I know that by “only” having two, I’m missing opportunities to snuggle. I’m missing out on giving more belly buttons raspberries and nibbling more tiny little toes. I’m missing out on more arms around my neck and legs around my waist, on secret handshakes and tender touches. I’m missing out on one, two, three, wheeeeeeeeeeeees, when my husband and I each grasp a little hand between us and lift up at the same time.
If I had more children, I’d enjoy more picnics at the park. I’d enjoy more cups of fake tea, sipped from fake china teacups, served from fake kitchens. I’d sing more ABC’s and count more 1,2,3’s. I’d spend more time looking at the moon and marveling at the trees.
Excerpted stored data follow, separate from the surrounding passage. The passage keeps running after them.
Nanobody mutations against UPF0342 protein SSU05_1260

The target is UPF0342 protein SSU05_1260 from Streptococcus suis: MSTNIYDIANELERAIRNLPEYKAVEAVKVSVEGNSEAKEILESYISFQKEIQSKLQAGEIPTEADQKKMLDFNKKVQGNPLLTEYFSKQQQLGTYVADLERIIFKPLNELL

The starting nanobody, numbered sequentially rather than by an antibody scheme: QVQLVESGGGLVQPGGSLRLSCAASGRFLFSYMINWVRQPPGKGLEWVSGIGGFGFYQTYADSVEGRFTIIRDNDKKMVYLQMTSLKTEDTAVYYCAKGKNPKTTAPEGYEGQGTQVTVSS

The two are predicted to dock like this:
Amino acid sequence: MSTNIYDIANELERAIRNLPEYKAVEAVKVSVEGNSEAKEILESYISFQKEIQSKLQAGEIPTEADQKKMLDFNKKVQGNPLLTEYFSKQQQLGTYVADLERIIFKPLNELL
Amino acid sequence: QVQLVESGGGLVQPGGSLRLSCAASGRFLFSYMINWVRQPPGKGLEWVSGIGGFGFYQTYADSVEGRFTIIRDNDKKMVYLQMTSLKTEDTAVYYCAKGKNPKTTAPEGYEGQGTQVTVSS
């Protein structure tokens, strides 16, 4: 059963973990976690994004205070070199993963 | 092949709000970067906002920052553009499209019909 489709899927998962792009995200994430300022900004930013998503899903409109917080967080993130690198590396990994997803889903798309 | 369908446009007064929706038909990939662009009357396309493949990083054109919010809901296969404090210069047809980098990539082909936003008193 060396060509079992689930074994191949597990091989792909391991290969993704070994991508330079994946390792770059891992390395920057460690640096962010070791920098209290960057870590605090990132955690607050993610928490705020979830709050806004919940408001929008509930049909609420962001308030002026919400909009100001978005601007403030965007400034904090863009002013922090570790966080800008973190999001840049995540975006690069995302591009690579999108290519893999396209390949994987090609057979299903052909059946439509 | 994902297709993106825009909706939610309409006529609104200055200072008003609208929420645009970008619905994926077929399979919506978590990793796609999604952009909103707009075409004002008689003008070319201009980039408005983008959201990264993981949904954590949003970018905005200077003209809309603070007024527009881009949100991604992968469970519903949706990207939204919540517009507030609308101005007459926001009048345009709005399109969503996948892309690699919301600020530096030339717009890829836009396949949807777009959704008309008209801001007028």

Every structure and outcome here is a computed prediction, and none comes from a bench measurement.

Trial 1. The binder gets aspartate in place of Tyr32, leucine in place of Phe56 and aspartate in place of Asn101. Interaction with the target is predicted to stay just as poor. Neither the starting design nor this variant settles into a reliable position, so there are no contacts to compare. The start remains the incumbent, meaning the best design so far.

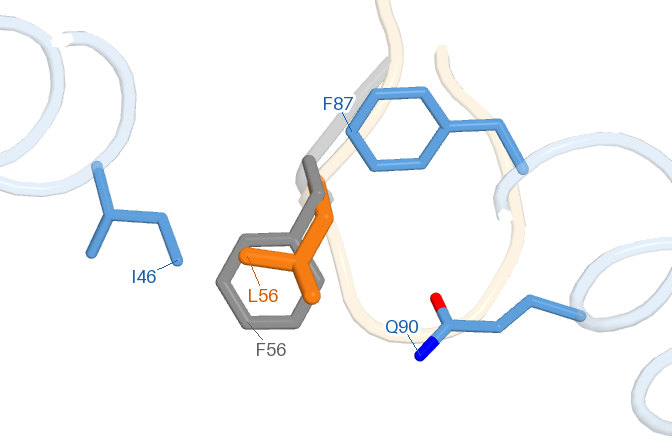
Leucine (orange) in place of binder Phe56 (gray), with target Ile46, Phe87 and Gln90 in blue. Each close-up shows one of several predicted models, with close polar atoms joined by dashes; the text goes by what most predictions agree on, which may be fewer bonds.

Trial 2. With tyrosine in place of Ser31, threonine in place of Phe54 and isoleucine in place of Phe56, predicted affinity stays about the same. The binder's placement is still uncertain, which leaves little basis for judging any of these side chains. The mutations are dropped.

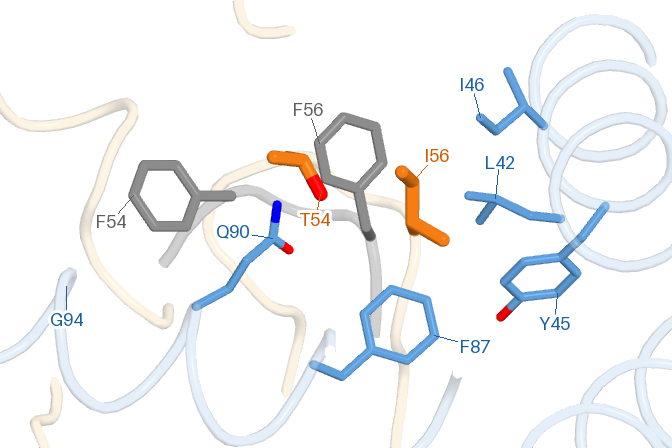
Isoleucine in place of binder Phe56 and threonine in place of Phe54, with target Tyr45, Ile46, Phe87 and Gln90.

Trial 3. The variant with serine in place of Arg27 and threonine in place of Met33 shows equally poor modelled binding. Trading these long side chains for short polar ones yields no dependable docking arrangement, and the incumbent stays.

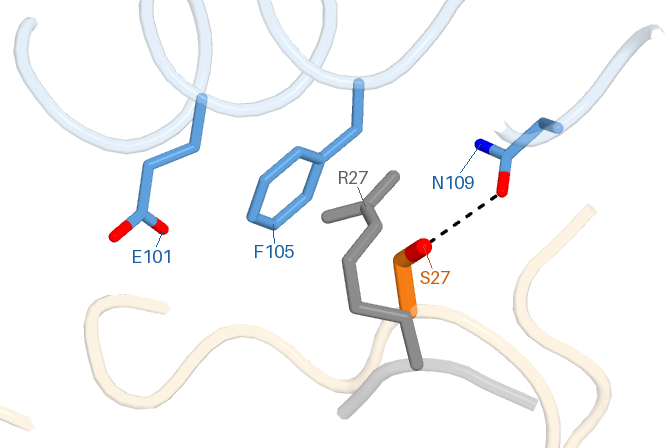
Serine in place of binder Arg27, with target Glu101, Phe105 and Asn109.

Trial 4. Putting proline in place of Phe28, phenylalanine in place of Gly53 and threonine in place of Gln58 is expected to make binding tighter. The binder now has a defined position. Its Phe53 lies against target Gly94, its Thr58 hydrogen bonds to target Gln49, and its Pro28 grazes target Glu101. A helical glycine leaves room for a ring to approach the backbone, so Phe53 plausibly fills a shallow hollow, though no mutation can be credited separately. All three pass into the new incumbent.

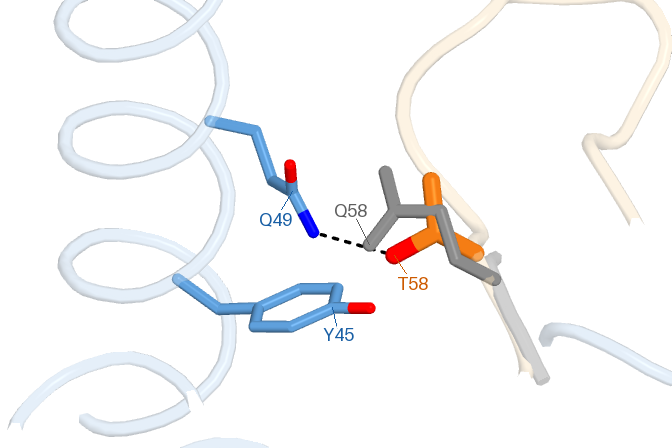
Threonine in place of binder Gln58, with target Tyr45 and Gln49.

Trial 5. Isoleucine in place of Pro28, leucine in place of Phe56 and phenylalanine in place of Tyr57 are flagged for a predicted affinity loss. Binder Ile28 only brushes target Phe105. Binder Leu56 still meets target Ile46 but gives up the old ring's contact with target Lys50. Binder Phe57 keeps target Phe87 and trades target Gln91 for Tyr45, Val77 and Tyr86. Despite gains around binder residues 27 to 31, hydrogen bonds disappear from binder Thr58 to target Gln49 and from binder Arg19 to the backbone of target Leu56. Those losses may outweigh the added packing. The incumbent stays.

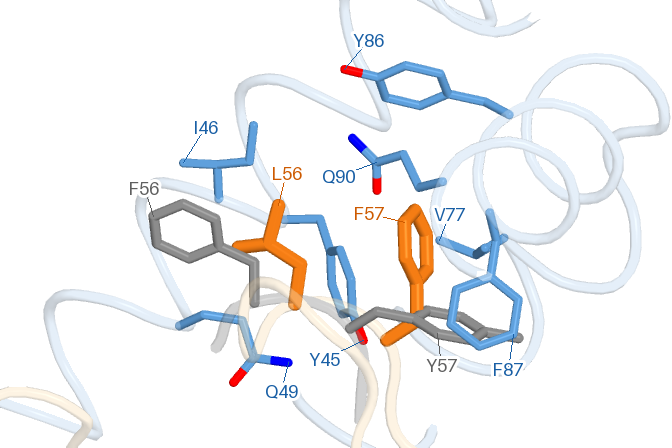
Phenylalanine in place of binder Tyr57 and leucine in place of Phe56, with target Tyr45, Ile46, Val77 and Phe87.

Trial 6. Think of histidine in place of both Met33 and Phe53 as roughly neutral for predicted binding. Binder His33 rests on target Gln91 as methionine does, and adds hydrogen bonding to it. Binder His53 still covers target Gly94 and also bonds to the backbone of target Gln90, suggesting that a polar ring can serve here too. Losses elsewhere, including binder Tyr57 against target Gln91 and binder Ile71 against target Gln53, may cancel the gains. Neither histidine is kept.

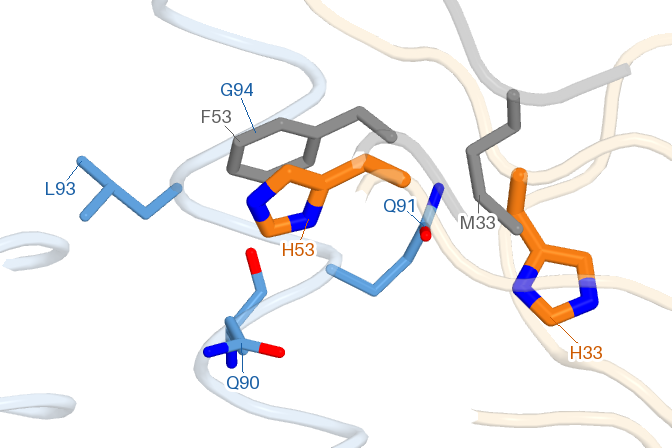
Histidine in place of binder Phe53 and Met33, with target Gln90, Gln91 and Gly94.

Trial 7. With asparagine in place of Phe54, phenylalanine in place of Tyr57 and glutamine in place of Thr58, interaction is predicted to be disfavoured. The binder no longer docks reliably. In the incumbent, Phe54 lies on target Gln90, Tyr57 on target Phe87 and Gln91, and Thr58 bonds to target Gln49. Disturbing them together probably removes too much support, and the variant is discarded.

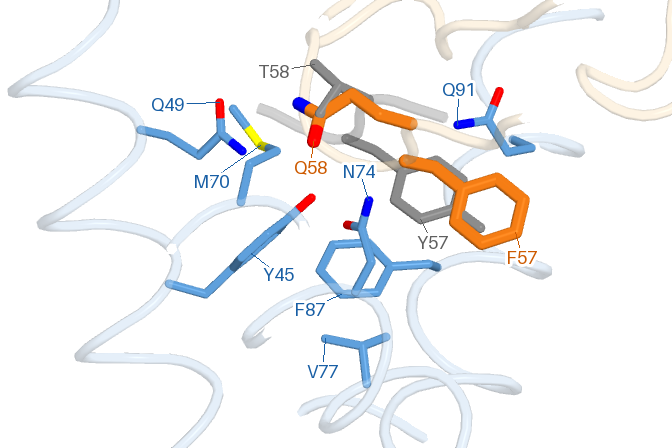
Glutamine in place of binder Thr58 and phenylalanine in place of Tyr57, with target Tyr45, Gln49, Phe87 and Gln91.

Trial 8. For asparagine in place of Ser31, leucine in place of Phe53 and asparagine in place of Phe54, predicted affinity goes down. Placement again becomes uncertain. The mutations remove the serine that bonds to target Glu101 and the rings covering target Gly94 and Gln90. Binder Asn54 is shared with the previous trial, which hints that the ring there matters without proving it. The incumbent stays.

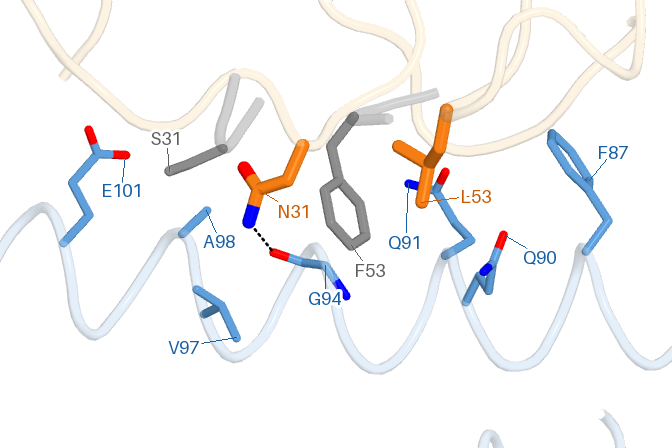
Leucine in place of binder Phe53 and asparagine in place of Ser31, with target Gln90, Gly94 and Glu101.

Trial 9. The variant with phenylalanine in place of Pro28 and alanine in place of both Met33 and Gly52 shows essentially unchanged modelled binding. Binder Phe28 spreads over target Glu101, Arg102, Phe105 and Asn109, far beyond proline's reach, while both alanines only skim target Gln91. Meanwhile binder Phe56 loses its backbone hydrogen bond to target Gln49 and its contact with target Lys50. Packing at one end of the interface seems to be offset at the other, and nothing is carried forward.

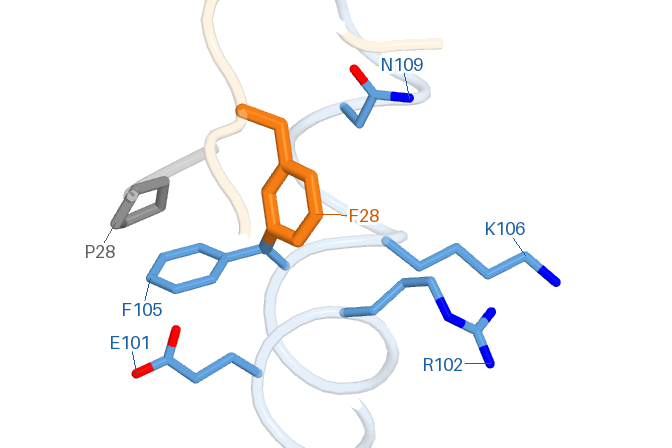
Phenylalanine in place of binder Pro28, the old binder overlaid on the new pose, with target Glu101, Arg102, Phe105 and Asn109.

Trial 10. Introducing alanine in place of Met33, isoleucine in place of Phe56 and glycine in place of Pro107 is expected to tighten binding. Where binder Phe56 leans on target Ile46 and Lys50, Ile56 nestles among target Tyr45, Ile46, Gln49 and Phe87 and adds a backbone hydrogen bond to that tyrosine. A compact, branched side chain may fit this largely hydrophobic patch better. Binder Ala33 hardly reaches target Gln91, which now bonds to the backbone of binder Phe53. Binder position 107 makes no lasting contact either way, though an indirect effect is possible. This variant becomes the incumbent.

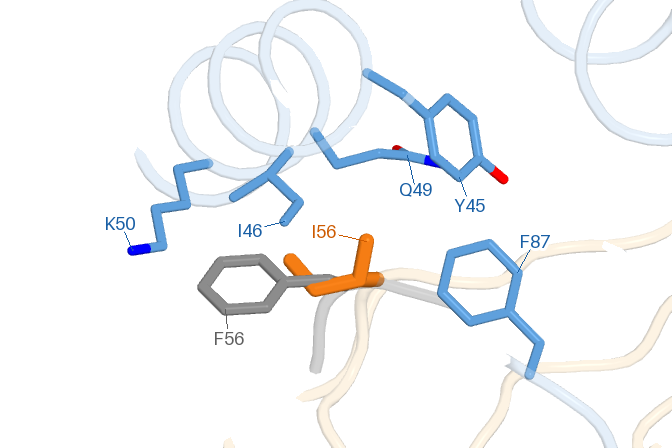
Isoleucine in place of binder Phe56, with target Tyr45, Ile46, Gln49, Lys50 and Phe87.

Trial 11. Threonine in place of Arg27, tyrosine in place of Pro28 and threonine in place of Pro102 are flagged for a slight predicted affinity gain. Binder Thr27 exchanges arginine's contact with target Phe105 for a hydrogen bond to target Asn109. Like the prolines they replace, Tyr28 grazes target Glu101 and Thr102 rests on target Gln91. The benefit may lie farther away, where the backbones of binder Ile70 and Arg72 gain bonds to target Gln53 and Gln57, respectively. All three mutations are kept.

I’d literally stop and smell more roses. Children bring exhilaration and joy to the ordinary and mundane.
I know if I had more children I’d get to watch another person become themselves. That inspiring, wonderful, messy, ugly, beautiful process. Watching one kid grow up is the most amazing thing, and watching another is equally fascinating. Equal, but not identical. It doesn’t feel like going through events in duplicate because each child experiences the same developmental stages so differently.
Even with all of those truths, I’m happy to only have two.
I’m glad I only have two when one whines while the other screams. I’ve got plenty of kids when I do the laundry and the dishes and I clean the crumbs from the floor. Two is an abundance when one says, “I hate you” and the other screams, “Go away!” Two is enough during those times that I wonder if maybe this will be the day that I actually lose my mind.
I’m glad I have two because I’m able to find balance. I have the energy to be a wife and mom, and sometimes, also to just be me. I can sneak in a workout. I can have a hobby. I can afford a latte. I can breathe for a moment. Ommmmmm.
A friend of mine once told me that she thought the world was made for a family of four. I think she might be right. Our family can conveniently fit in any booth, or at any table, in a restaurant. We can all squeeze into any vehicle, even if a tad tightly. We can all share a hotel room with two queens and fit comfortably. I have two arms to hold my two girls, one on each hip. I’ve got two legs, so when my kids sit on my lap there are two built-in seats for their two little booties.
There are many reasons why more could be merrier, but for me, four seems to be a good fit.